Recorded information:

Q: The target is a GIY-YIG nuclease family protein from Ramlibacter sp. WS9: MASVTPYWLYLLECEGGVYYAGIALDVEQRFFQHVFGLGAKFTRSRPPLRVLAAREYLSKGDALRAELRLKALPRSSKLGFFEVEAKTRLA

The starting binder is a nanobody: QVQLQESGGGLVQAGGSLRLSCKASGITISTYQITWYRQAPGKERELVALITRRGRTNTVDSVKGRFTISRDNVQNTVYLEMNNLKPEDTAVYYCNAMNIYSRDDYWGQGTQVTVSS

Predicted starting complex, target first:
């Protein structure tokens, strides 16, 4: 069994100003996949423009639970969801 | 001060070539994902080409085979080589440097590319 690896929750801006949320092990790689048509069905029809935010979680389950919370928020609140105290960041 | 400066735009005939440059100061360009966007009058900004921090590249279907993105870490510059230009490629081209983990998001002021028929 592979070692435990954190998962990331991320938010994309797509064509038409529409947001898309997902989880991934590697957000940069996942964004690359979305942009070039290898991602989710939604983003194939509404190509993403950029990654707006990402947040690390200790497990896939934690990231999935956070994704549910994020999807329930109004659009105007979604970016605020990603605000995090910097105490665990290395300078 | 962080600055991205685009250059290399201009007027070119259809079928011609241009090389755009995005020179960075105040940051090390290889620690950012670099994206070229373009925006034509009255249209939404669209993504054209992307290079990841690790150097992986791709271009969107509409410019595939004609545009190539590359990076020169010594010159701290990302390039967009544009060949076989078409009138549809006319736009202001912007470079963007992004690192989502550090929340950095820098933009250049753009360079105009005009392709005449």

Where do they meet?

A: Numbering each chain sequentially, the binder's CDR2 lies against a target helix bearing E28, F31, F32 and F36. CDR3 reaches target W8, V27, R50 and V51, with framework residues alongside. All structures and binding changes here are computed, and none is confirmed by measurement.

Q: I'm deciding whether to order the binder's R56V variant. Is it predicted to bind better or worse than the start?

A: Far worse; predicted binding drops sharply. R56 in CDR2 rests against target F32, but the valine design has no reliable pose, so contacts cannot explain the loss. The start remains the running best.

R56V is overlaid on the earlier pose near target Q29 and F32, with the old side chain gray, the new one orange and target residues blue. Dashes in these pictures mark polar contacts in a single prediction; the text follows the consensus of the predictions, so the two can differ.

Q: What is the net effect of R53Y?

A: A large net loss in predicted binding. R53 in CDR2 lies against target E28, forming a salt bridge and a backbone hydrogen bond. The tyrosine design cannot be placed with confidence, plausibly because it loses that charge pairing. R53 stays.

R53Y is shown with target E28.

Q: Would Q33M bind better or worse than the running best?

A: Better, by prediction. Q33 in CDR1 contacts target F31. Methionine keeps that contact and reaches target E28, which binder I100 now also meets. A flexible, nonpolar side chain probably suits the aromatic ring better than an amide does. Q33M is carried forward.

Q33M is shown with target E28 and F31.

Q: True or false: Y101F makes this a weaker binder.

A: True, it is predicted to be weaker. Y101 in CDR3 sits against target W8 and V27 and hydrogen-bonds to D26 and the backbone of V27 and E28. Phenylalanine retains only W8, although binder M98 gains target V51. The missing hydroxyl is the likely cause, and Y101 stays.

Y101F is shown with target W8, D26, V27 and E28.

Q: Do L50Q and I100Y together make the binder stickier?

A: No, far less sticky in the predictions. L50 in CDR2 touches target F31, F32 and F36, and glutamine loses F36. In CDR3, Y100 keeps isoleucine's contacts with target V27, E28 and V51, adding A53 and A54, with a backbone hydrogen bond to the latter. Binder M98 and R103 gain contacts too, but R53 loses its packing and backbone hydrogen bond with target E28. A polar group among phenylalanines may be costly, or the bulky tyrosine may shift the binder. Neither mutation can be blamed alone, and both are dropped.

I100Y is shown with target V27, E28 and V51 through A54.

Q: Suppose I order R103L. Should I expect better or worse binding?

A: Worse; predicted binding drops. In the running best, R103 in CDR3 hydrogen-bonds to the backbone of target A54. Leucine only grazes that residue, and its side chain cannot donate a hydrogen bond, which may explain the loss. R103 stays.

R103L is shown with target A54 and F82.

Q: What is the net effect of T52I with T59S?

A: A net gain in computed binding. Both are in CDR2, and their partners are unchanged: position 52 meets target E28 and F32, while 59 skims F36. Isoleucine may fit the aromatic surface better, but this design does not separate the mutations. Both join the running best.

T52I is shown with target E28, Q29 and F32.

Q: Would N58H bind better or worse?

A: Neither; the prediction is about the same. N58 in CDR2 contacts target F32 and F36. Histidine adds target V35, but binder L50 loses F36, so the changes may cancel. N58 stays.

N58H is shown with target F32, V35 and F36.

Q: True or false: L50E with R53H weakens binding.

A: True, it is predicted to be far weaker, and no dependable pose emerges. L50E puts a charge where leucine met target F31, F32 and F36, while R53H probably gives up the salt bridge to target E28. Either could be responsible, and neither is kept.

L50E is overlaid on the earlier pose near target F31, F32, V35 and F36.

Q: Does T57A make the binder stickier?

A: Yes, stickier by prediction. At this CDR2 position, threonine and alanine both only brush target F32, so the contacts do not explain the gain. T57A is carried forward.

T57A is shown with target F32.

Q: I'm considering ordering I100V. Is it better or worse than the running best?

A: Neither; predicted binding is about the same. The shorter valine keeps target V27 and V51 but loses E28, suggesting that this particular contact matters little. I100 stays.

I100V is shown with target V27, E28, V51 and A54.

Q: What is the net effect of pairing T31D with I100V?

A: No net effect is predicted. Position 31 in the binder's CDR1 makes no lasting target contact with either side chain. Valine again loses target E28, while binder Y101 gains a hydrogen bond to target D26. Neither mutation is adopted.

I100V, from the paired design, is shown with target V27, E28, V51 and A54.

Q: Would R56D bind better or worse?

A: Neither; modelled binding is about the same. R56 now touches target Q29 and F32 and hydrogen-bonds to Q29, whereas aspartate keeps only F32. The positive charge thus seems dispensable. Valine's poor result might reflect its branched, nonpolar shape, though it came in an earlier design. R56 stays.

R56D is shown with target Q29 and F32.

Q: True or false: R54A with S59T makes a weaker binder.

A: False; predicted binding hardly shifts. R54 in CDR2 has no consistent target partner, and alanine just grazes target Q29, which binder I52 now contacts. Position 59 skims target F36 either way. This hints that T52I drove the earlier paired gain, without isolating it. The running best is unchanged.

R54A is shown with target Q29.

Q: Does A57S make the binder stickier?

Task objective: Write the lines out again exactly, from the one containing "R54A is shown with target Q29." through the last line of the records, and include no other lines.

Answer to this exercise:
R54A is shown with target Q29.

Q: Does A57S make the binder stickier?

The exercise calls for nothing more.